Take almond milk, for example. It seems to be fast replacing cow's milk for breakfast. What many people don't know is that almonds, grown almost exclusively in California, take a tremendous amount of water to produce. Water that is in scarce supply in the West. In fact, the water situation in California is so bad that the state is experiencing the worst drought in centuries. Strike one for almond milk.

In addition to the water issue, these large groves of almond trees require that beehives be trucked in from other parts of the country for pollination. Since they're monocultures, the growers can't have permanent hives. Once the trees loose their blooms, the bees no longer have a source of food and would die. Strike two.

And then there's the issue of processing the almonds into "milk" and then transporting it nationwide. Strike three.

I'm not saying almond milk is bad per se. And I also understand there are individuals who want cereal or other grains for breakfast but cannot have dairy products. What I am saying is we need to stop blindly following what celebrity doctors, nutritionists, and chefs tell us to eat and to understand the consequences of our choices. When buying food, we should always keep in mind:
Season - Location - Environment

And we must ask the question:  How can we feed ourselves in a healthful way that is also good for the world? 

For more details on almond (and other nut) production in California, here's an article from Grist


Shona~ LALA dex press said...

I have been in similar situations and question how much I want to "ruin" food for someone.

I have not heard of the doc "Fresh" will have to investigate. Thanks for that.

David said...

Cherie, the article that you refer to in your post is a real eye opener. I knew that California was having water issue but didn't know it was that bad. Through my blog reading, I have come across a couple commenters that are not very supportive of Capitalism and state that it ruins the resources of the world. I can kind of see that in the California situation with water. Who would have thought that we as a country would run out of water. I live in a part of the country where water is plentiful and pretty much the entire state of Nebraska sits on top of an aquifer. There's starting to be concern about the amount of center pivot irrigation water being pumped out of the aquifer to sustain the over 200 bushel per acre corn harvests. The sad part about corn production is that a substantial percentage of the corn now goes to the producing of ethanol which has to be government subsidized just to stay in business. Corn prices sky rocketed when the plants came on line as well as food products that use corn. I'm not really a proponent of ethanol and won't use it in my truck unless there just is no other choice which is slowly becoming more difficult to do.

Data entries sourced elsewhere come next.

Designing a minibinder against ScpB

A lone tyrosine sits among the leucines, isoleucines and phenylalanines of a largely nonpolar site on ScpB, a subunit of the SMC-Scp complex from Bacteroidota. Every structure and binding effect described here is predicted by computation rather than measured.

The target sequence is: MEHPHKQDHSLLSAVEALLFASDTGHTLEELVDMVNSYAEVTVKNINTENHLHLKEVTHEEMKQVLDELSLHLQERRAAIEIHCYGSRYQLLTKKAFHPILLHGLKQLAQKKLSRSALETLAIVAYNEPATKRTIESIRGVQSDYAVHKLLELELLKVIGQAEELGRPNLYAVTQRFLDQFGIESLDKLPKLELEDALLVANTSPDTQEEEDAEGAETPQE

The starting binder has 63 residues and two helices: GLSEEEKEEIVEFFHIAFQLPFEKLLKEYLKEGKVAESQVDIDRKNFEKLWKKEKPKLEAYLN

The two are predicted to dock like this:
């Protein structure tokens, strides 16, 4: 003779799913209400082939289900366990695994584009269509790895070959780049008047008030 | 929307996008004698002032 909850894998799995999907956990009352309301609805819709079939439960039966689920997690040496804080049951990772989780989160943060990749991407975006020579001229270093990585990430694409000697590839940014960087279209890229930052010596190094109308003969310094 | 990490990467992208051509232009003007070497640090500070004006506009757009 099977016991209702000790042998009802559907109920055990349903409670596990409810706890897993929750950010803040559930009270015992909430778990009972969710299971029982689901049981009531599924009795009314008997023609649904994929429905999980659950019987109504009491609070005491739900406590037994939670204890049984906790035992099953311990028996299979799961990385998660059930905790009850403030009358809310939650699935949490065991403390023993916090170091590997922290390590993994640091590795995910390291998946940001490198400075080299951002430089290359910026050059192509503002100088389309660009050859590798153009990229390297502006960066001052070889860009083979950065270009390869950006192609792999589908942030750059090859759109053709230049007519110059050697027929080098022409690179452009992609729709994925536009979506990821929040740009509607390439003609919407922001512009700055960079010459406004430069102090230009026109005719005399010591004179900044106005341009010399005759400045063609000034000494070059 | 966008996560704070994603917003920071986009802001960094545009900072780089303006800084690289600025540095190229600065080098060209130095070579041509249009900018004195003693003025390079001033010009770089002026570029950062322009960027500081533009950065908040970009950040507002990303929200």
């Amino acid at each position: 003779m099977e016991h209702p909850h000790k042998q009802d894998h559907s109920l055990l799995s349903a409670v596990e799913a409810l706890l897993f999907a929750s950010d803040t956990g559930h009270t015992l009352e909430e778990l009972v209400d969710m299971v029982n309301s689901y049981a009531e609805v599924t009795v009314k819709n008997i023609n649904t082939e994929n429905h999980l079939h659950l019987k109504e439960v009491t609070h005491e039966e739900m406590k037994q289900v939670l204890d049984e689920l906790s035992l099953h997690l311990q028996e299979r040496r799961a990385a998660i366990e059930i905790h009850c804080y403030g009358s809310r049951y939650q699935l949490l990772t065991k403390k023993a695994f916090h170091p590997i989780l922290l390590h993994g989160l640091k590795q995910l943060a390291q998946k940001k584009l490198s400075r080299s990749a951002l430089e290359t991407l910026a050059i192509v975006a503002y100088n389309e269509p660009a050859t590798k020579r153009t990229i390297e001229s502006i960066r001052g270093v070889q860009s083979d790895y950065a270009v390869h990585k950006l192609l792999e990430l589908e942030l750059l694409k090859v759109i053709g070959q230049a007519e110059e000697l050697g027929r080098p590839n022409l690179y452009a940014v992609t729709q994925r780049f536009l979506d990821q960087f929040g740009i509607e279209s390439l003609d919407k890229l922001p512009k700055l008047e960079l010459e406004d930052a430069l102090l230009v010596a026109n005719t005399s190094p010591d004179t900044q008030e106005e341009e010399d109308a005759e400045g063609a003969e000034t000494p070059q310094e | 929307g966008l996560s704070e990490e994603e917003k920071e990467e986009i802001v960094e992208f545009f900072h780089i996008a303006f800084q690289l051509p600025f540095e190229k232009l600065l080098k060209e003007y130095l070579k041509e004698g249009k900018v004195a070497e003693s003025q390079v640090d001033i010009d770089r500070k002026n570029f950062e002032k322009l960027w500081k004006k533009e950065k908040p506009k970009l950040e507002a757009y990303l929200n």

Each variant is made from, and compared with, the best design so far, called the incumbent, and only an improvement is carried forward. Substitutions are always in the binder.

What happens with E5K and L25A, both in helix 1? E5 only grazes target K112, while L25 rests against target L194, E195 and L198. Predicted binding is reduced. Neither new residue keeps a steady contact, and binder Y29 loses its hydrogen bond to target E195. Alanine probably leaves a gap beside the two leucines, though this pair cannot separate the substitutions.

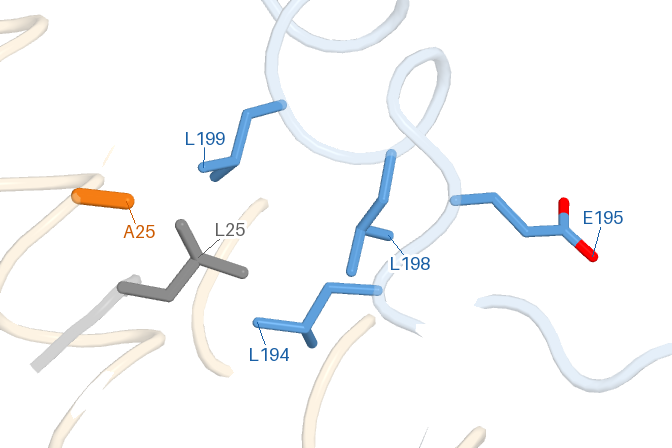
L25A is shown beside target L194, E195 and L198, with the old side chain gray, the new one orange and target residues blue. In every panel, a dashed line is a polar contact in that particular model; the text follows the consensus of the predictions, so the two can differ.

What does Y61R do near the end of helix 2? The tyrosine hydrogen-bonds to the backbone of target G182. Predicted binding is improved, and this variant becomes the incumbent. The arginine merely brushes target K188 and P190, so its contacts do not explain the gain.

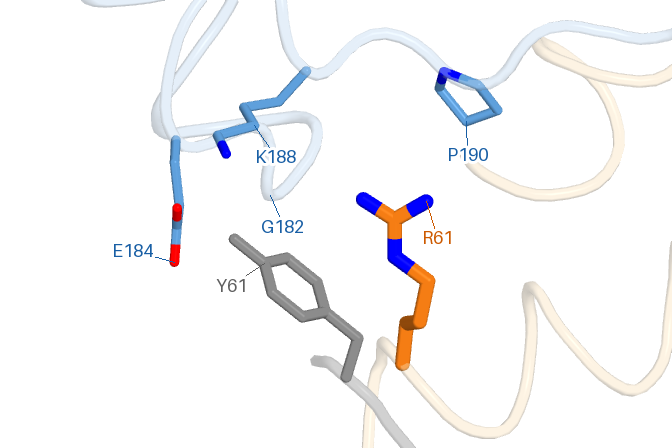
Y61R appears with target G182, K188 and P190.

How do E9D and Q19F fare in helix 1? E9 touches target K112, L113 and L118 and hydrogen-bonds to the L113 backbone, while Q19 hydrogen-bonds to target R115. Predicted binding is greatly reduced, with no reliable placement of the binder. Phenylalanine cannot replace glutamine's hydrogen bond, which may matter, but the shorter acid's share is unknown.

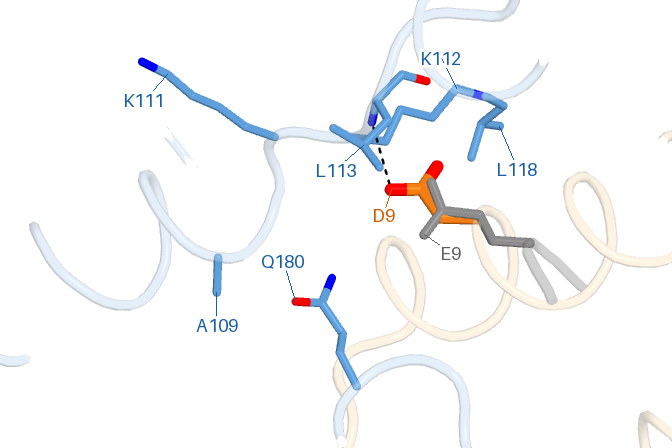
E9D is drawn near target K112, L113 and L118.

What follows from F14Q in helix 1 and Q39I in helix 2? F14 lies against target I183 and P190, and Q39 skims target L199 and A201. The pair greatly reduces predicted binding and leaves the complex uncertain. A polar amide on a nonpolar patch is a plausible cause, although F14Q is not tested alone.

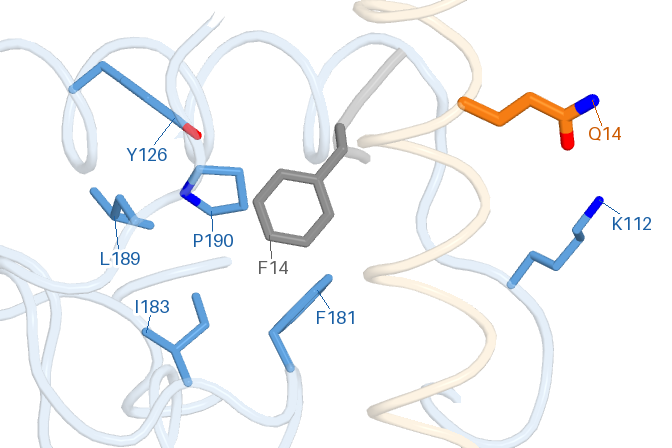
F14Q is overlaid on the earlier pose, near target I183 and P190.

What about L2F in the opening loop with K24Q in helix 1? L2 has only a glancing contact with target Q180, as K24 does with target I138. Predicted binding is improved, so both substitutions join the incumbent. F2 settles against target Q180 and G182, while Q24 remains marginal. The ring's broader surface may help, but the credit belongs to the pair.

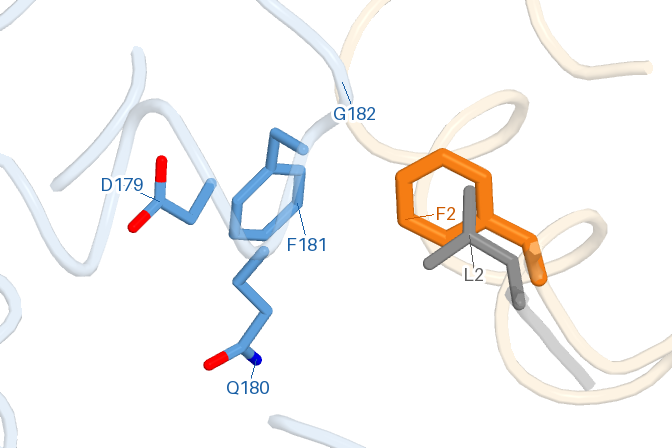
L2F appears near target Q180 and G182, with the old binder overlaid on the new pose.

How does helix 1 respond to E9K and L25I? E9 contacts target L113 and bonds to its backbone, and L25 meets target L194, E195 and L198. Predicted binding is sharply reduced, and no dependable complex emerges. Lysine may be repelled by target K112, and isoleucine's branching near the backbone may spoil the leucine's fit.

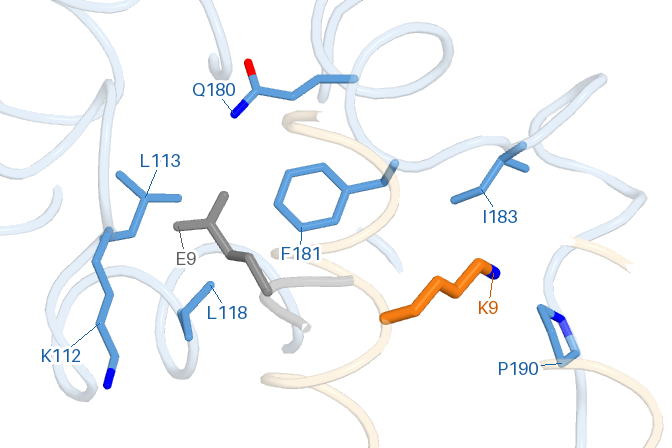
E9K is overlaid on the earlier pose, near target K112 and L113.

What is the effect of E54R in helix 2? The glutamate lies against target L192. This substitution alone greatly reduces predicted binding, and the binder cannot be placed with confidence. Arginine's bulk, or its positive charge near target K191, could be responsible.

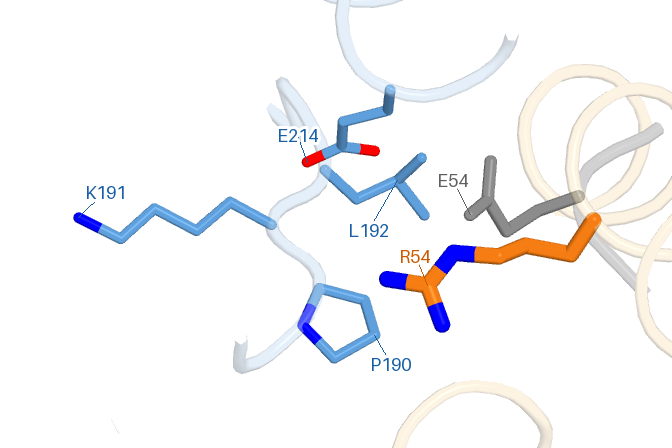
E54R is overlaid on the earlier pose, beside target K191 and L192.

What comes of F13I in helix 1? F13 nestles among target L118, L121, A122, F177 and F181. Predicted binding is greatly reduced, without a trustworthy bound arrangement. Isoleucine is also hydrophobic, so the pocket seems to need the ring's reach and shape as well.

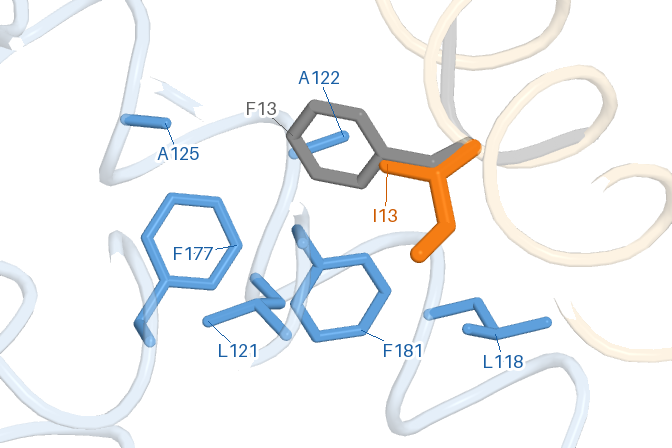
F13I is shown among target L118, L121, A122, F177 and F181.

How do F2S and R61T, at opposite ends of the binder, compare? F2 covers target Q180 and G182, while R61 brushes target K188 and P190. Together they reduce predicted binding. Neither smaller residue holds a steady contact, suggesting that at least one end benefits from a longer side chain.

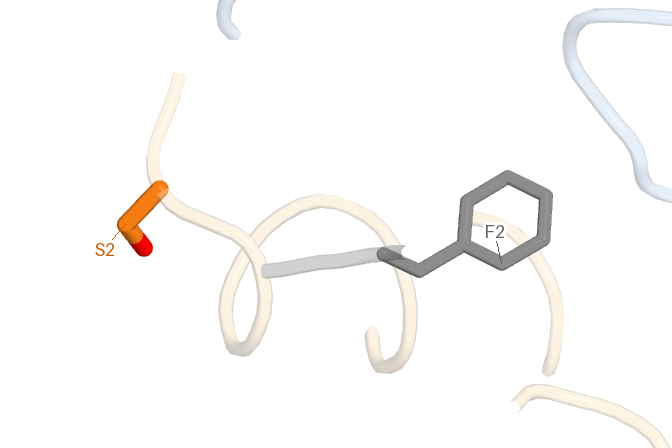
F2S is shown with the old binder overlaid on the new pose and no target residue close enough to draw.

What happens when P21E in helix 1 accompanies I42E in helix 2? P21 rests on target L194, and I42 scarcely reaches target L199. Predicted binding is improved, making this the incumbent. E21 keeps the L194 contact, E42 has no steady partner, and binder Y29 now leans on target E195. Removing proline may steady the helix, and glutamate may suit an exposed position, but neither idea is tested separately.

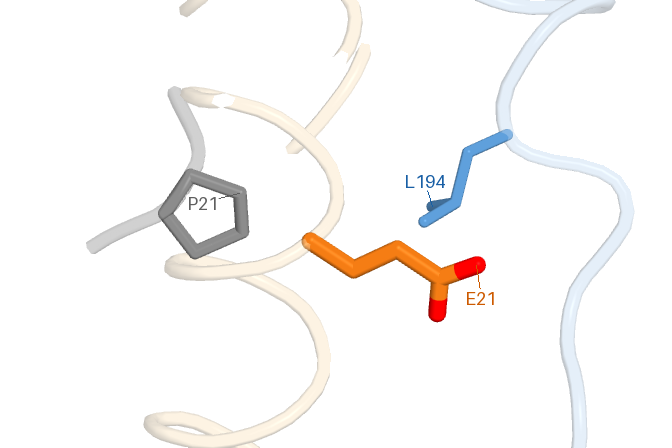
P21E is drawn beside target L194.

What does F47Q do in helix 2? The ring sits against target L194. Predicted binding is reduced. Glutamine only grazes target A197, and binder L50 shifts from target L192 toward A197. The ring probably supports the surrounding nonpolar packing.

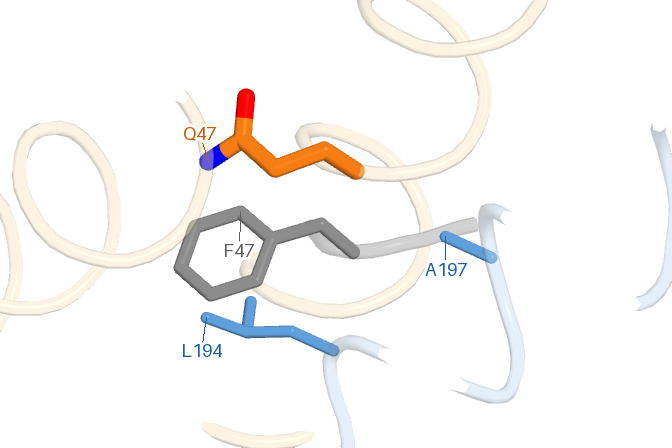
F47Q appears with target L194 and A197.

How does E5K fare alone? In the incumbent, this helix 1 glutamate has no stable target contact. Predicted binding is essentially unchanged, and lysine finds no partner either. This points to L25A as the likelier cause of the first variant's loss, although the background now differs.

Have a great local choice food day.

Anonymous said...

As an aside - one of the issues I come across every year - a shortage of seeds for anything that has been labeled a 'super food'. Three years in a row now kale seeds and beet seeds are instantly sold out. People who don't even like kale are suddenly growing it and hiding it in smoothies because it's a super food. It's daft - people like myself who have been growing the stuff for years, are suddenly left out - fortunately for me, I've been able to source some from gardeners that save their own seed. This year I'm going to try letting some of my garden go to seed and try to save my own.

Cherie said...

Val, yes fads do ruin things for people who actually like or need certain items. A friend in the natural health business gets annoyed when Dr. Oz decides to promote a new-to-the-audience supplement and suddenly that item is backordered. Too bad for the people who need that item for health reasons. We're working on saving seed but have run into problems when we have two or more varieties and they cross.

Cherie said...

David, it's sad when Big Ag says it feeds the world when in reality much of what is grown in the midwest goes to feed animals or to produce fuel. The reality is that 90% of the world is fed by small farms.